沈荠順着她的目光往下看去,樓下似是包了場,台子正中清倌正撫得一曲高山流水,美人被輕紗籠罩,如夢似幻。
台下坐了三五公子,錦繡華服,正喝茶說話。
沈荠收回目光,淡淡一笑,“愛好風雅,自古有之。”
吳晴清抿了一口茶水,似在思考,“我一直有個想法,但是說出來又怕沈姑娘會嘲笑我。”
沈荠聞言杏眸微彎,帶了笑意,“民女豈敢,夫人但說無妨。”
吳晴清微微歎氣,她仿佛鼓足了勇氣。
“沈姑娘,你不知道,我自幼就很羨慕那些舞刀弄槍的大将軍,不為别的,就是看着身強體壯,看着就覺得有生氣。我從小身子就弱,家裡還有個遠房姐姐,她從小就随父出征,每次都給我帶來稀奇的塞外玩意,可我始終被困在閨閣,隻能熬着時間,學琴棋書畫,将自己變成一個恭謹守禮的大家閨秀,然後去依附丈夫,依附子女而活。”
她似乎有些傷感,琴聲婉轉悠揚,此刻倒是應景。
“我本想就這麼過一輩子,做些一家主母,去照料一雙不是親子勝似親子的兒女,然後與老爺白頭到老。但我覺得,人不能這麼活,我想換個活法。我才二十歲,可人生卻至暮年。我不甘心,我不想随波逐流。”
她說到此處時,琴聲忽然高昂一聲,彈至高潮處後戛然而止。
“好!”
“好!”
……
此起彼伏的喝彩聲,清倌緩緩行禮,退至後場,随後又上來一個彈琵琶的樂妓,光是目光流轉,就叫人酥了一半身子。
沈荠有些沉寂,不知作何回答。
“夫人……”
吳晴清拿帕子擦拭一番眼角清淚,随後展開笑顔,拈了塊茶點給她。
翠色怡人,帶着淡淡茶香。
沈荠謝過,不免覺得吳晴清是個性子和婉的人,又極會照顧人。
心裡也漸漸覺得自己與吳晴清的距離拉進了許多。
春和景明,再難捱的日子也要過去了。
“老說這些做什麼?來,沈姑娘,方才讓你看的可不是什麼高山流水,而是下面三五成群的公子。

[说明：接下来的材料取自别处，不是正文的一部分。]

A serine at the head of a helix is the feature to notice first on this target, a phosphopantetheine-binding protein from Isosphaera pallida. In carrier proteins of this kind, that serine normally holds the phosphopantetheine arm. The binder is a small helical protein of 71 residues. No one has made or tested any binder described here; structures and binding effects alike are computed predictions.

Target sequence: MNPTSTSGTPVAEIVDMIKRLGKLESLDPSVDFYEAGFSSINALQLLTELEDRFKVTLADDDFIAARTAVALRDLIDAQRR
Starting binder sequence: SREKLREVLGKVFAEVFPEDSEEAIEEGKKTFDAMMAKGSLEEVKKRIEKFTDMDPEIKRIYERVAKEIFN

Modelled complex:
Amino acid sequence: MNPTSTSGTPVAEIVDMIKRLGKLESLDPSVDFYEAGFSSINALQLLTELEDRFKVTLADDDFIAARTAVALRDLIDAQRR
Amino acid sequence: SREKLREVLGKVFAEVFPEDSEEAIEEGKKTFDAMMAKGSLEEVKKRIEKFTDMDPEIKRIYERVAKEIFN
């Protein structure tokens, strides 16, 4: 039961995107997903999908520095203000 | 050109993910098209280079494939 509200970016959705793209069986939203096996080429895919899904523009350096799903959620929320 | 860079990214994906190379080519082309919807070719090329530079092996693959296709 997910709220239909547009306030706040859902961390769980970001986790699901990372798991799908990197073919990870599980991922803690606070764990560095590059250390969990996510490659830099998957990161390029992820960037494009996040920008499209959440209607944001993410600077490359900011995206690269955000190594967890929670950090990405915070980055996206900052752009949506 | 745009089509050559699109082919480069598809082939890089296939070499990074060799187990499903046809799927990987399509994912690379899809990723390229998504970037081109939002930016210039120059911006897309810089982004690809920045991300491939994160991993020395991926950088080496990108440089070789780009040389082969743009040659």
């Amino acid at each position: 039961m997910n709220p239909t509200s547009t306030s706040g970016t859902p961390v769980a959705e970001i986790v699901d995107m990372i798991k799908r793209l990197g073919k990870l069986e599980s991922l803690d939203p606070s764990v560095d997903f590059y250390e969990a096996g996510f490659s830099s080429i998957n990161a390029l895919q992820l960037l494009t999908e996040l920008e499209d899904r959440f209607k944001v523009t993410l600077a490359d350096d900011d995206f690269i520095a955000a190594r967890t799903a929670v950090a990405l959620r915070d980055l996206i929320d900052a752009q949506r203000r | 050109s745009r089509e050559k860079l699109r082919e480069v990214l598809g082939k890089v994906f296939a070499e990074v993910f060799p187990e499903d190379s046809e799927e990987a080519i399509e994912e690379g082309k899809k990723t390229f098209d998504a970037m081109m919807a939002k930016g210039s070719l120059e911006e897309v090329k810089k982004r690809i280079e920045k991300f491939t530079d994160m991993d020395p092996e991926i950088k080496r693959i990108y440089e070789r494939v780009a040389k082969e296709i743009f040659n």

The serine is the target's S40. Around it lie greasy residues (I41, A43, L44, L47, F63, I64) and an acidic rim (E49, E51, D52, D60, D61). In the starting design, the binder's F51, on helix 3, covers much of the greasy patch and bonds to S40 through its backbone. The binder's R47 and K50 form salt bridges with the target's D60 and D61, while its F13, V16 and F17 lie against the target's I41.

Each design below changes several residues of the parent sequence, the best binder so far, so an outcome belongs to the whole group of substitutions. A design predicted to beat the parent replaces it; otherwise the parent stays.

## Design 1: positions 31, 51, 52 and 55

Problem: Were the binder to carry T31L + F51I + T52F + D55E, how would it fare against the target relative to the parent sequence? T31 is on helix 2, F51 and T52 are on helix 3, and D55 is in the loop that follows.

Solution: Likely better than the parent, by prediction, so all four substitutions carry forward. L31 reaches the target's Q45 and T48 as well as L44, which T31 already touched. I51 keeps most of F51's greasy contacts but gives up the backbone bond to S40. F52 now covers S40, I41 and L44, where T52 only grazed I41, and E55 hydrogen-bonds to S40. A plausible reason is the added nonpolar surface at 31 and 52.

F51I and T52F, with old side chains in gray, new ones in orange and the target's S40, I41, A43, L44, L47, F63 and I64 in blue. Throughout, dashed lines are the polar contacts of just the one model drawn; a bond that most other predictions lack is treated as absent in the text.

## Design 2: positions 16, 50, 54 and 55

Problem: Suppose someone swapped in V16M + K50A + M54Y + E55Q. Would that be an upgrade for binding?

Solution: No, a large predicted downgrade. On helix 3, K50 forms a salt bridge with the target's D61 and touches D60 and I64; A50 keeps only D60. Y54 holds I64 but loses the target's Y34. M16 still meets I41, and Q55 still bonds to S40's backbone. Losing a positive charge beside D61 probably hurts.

”
她目光狡黠,沈荠有些不明所以,隻好朝下看去,正好樓下那些正談到高興處,個個摩拳擦掌,你一言我一語,說的暢快不已。
沈荠隻道平常,目光正欲收回,卻暼得有一人正巧處于帷幔的一半陰影中,将那神情疏離的容顔遮擋一半,愈顯俊美。
他仿佛并不與衆人交談,目光隻放于台上,可他眼裡卻又無關風月,隻是把這聽曲當成雅事,一心沉浸在琵琶妙曲中。
她不覺多看兩眼,那人卻有感似的将目光從台下轉至二樓,二人猝不及防打個照面。
沈荠忙錯開視線轉向琵琶上,隻顧喝茶。
她道是誰,原來是謝臨棠。
隻是他怎麼大不相同,一副魂不守舍模樣?
吳晴清有些惋惜,“謝公子,數一數二的好皮囊。”
沈荠不置可否,再好看,又與她何幹?
“聽說沈姑娘坊内有個夥計,生得天人之姿,不知可與之相較?”
她一頓,莫名想起景安出門時拽着她的手腕,忽然心裡怦然,不可言說的悸動。
“民女覺得各花入各眼,景安是民女身邊的人,怎不有袒護之理?”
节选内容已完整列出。